### Problem to solve
Once you find the line with "Consultant: Modelled binding", output it and every line after it exactly, through the last line of the listing, but no pictures.
◆ ◆ ◆ ◆
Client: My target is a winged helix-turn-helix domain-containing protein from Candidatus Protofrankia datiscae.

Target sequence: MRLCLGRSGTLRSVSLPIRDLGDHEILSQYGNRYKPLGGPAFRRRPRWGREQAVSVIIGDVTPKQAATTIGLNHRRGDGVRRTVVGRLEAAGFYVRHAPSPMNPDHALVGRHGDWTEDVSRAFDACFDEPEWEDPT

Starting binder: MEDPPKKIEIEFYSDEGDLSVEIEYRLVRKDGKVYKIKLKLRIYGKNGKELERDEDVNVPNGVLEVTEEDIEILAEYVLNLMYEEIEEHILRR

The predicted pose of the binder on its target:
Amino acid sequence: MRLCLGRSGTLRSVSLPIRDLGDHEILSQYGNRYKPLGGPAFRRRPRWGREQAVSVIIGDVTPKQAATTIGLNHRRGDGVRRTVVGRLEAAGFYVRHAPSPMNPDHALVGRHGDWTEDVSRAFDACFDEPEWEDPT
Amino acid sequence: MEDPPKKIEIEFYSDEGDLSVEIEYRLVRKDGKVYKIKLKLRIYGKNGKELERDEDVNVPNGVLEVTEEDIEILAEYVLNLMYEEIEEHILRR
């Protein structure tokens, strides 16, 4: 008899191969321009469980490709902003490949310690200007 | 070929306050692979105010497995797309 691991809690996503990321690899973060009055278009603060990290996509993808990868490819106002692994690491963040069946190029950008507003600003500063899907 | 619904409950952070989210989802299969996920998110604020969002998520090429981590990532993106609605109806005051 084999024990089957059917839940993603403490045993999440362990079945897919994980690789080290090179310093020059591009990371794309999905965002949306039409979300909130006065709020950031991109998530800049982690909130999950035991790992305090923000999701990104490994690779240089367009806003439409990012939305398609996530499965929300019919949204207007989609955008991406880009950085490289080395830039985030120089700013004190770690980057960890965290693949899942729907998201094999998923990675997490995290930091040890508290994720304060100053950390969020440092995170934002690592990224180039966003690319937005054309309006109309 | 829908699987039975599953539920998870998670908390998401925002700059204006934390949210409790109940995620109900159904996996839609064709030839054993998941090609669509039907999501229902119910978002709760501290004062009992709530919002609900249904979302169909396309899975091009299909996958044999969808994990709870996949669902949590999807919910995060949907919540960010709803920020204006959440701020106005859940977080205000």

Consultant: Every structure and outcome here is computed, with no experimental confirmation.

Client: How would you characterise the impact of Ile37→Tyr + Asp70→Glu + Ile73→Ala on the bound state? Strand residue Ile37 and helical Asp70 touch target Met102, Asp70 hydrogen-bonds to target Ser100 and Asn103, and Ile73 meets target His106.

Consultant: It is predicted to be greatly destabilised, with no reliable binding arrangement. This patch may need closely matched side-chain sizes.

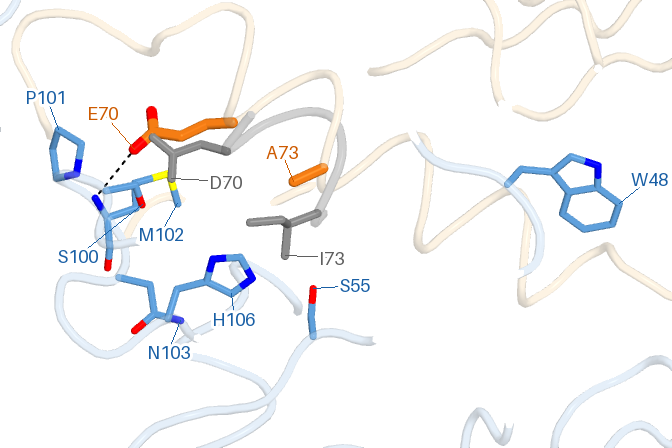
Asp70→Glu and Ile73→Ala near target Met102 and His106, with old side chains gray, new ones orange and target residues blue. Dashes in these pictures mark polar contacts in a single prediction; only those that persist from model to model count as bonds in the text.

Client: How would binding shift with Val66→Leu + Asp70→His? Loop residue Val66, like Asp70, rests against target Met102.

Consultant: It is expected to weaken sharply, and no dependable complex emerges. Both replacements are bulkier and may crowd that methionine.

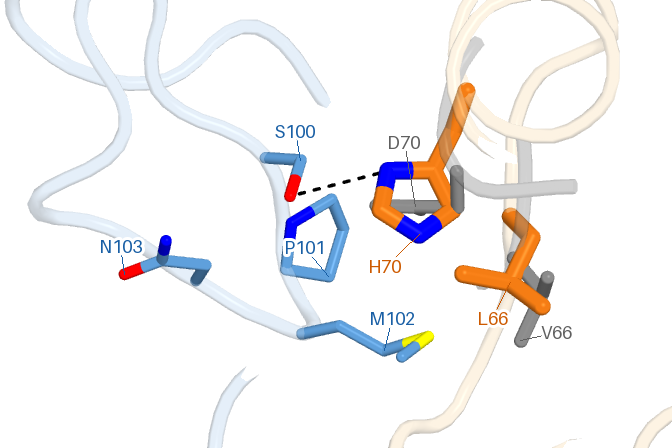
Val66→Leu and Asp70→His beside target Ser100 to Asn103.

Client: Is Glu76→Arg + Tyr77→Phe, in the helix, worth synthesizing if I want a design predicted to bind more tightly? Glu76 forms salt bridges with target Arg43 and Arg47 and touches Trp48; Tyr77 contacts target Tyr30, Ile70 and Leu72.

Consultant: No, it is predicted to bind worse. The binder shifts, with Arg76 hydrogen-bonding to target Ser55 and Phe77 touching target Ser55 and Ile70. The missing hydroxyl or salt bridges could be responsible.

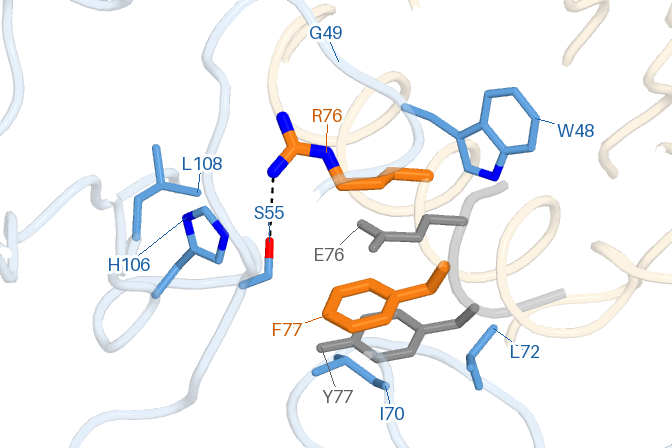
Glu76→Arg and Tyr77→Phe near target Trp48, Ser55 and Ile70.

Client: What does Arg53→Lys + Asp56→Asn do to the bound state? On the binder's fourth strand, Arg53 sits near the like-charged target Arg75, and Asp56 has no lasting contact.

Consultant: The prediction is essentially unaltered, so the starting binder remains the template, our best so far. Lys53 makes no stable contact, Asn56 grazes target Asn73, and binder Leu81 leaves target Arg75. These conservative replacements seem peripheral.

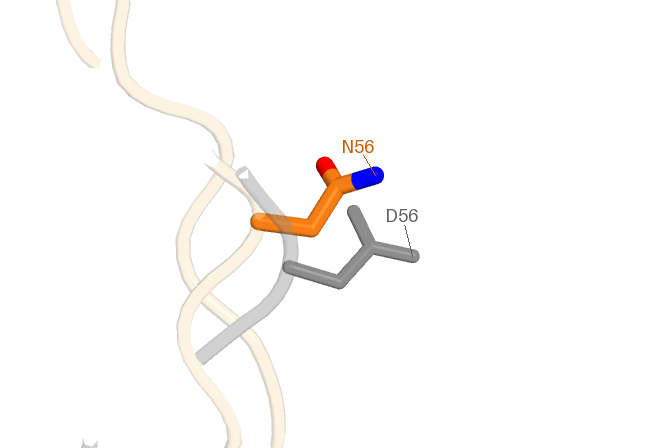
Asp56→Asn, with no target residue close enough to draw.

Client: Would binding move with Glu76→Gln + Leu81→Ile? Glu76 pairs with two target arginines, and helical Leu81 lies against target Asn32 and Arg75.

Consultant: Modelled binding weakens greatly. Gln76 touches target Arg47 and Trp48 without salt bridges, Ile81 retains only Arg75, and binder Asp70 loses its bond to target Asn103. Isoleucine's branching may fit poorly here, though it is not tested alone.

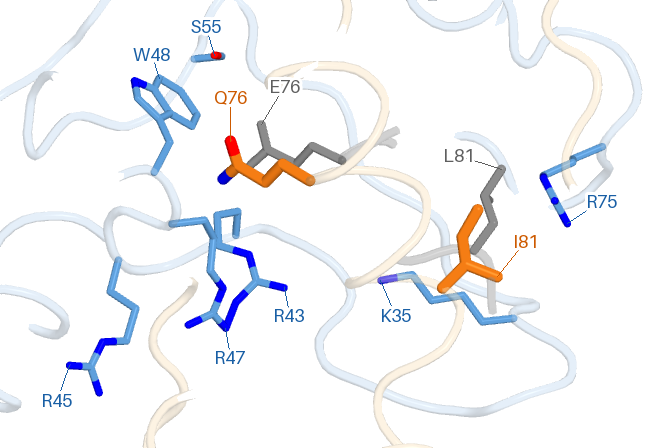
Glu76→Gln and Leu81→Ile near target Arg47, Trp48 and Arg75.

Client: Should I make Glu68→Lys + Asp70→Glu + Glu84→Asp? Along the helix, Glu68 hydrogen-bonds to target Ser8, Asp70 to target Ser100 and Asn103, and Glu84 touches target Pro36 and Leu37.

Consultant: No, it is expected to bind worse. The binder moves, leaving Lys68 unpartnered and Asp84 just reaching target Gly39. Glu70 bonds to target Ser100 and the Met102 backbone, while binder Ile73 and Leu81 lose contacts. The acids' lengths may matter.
◆ ◆ ◆ ◆
### Your solution
Consultant: Modelled binding weakens greatly. Gln76 touches target Arg47 and Trp48 without salt bridges, Ile81 retains only Arg75, and binder Asp70 loses its bond to target Asn103. Isoleucine's branching may fit poorly here, though it is not tested alone.

Glu76→Gln and Leu81→Ile near target Arg47, Trp48 and Arg75.

Client: Should I make Glu68→Lys + Asp70→Glu + Glu84→Asp? Along the helix, Glu68 hydrogen-bonds to target Ser8, Asp70 to target Ser100 and Asn103, and Glu84 touches target Pro36 and Leu37.

Consultant: No, it is expected to bind worse. The binder moves, leaving Lys68 unpartnered and Asp84 just reaching target Gly39. Glu70 bonds to target Ser100 and the Met102 backbone, while binder Ile73 and Leu81 lose contacts. The acids' lengths may matter.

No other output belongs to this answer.